ABOUT THIS EXERCISE:
Look below for the line with "Result: The pair" and the line with "The edits are F3Y". Copy exactly those two lines and every line between, but not the pictures.

____ RECORDED INFORMATION

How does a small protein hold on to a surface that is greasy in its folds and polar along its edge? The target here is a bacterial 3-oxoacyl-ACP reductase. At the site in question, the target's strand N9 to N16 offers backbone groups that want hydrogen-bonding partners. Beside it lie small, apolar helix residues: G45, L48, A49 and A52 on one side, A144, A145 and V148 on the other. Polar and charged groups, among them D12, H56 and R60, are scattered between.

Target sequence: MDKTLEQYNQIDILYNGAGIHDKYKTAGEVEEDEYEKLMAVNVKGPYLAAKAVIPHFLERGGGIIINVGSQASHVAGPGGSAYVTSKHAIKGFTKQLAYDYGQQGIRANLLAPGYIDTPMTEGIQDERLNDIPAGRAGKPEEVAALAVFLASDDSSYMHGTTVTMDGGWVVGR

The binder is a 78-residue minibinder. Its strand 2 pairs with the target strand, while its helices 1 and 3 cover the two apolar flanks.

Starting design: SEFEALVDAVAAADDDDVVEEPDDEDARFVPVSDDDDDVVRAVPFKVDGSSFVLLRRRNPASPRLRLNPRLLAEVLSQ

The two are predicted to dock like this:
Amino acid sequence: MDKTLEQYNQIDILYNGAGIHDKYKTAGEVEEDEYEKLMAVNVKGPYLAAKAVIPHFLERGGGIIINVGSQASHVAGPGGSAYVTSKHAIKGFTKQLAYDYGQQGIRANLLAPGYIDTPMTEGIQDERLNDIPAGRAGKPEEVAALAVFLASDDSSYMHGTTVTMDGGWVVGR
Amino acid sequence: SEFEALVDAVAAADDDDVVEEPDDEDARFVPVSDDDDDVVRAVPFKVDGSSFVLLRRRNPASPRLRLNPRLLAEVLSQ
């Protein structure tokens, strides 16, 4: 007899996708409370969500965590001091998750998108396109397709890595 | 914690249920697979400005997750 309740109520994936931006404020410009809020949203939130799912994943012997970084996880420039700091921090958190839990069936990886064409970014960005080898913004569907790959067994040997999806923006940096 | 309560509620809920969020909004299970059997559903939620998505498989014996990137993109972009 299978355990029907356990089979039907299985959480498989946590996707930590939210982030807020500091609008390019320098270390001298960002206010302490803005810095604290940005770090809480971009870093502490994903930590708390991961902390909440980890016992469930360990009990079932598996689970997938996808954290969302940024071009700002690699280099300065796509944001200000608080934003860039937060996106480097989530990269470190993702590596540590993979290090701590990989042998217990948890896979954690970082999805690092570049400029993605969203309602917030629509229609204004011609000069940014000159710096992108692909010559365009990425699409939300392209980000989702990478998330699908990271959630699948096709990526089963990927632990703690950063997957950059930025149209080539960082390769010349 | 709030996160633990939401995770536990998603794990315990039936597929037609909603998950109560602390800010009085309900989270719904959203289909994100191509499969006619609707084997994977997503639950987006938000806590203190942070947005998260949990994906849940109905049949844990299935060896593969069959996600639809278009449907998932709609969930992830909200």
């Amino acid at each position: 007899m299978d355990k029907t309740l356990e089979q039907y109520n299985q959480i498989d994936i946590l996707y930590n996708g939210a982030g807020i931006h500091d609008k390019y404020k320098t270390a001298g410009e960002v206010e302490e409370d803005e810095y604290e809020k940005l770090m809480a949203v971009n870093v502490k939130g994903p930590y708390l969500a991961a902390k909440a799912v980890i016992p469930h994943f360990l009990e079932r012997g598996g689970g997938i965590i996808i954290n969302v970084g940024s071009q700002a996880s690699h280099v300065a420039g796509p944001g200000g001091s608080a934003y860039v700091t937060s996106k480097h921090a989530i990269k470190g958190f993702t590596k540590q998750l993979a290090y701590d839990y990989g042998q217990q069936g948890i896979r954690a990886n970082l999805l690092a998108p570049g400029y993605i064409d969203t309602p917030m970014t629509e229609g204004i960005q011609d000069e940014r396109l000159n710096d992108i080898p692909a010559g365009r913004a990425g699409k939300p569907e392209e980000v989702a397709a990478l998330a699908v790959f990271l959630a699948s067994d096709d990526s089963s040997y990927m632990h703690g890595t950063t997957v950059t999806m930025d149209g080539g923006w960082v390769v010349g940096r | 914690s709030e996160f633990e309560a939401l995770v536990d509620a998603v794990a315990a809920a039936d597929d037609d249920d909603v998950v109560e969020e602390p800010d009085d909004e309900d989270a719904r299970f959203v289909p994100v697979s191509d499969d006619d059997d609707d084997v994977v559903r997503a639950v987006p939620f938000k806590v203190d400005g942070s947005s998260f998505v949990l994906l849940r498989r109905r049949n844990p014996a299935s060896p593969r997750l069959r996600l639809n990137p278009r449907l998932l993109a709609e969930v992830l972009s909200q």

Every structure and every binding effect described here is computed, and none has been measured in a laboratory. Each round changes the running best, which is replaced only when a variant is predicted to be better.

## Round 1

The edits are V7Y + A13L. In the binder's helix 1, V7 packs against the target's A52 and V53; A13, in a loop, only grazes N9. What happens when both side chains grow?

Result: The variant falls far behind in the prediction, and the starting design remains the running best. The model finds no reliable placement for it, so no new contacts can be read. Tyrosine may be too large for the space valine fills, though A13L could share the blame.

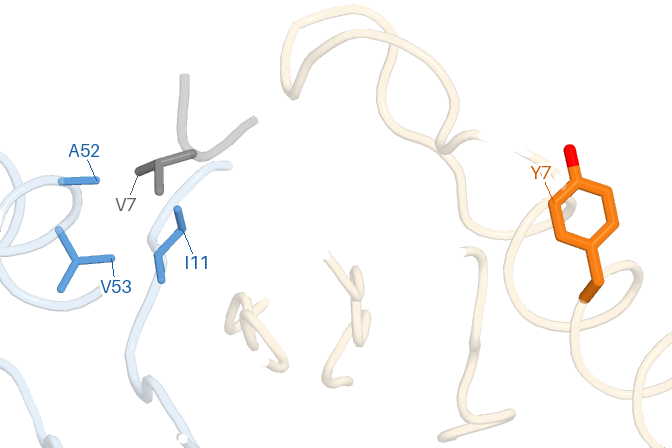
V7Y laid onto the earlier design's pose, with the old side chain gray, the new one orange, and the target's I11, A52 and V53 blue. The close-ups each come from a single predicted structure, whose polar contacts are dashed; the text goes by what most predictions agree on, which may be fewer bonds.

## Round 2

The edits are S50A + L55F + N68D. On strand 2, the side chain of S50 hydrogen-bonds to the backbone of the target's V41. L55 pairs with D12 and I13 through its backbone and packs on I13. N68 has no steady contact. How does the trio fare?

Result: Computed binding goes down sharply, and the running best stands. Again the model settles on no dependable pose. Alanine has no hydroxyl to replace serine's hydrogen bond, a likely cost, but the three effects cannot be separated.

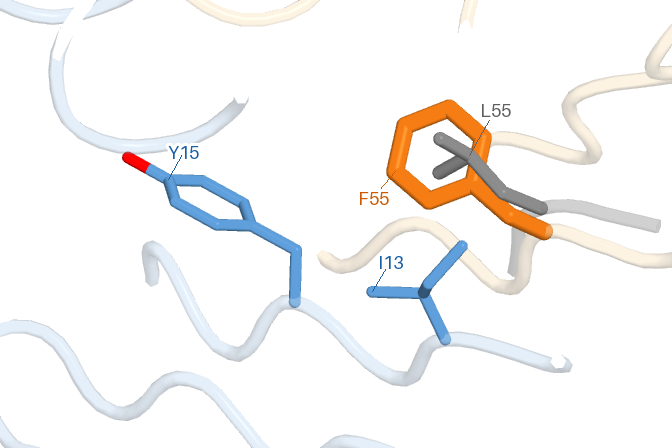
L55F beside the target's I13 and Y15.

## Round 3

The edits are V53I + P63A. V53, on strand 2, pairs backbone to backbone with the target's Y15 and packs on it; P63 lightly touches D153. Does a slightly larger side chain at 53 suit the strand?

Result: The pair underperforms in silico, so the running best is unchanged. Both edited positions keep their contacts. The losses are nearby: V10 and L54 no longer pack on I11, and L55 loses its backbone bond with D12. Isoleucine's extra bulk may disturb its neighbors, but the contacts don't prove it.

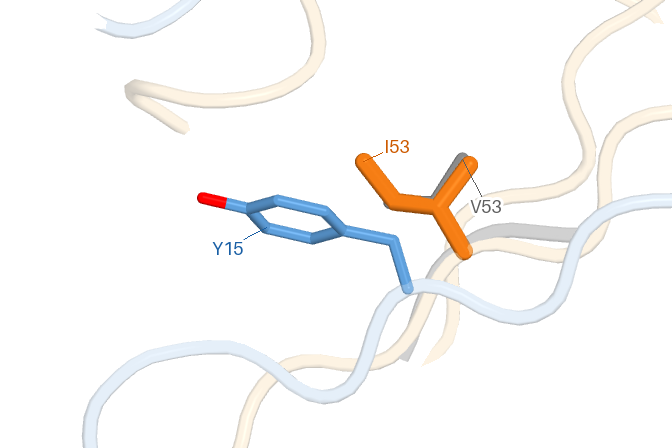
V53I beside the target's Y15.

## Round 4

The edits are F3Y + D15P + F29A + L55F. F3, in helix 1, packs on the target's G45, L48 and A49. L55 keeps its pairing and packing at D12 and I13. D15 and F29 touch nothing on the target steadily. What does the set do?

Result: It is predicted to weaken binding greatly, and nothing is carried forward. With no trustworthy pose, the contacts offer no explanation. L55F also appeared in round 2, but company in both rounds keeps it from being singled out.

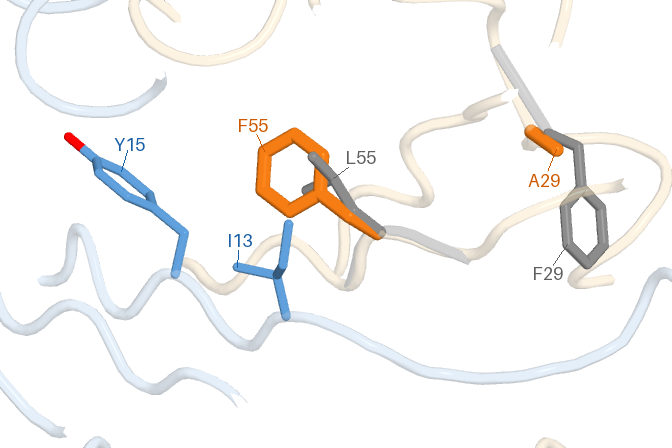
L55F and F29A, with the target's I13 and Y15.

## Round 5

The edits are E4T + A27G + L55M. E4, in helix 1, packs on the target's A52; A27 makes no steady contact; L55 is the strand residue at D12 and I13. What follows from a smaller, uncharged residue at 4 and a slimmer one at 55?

________

SOLUTION TO THE PROBLEM:
Result: The pair underperforms in silico, so the running best is unchanged. Both edited positions keep their contacts. The losses are nearby: V10 and L54 no longer pack on I11, and L55 loses its backbone bond with D12. Isoleucine's extra bulk may disturb its neighbors, but the contacts don't prove it.

V53I beside the target's Y15.

## Round 4

The edits are F3Y + D15P + F29A + L55F. F3, in helix 1, packs on the target's G45, L48 and A49. L55 keeps its pairing and packing at D12 and I13. D15 and F29 touch nothing on the target steadily. What does the set do?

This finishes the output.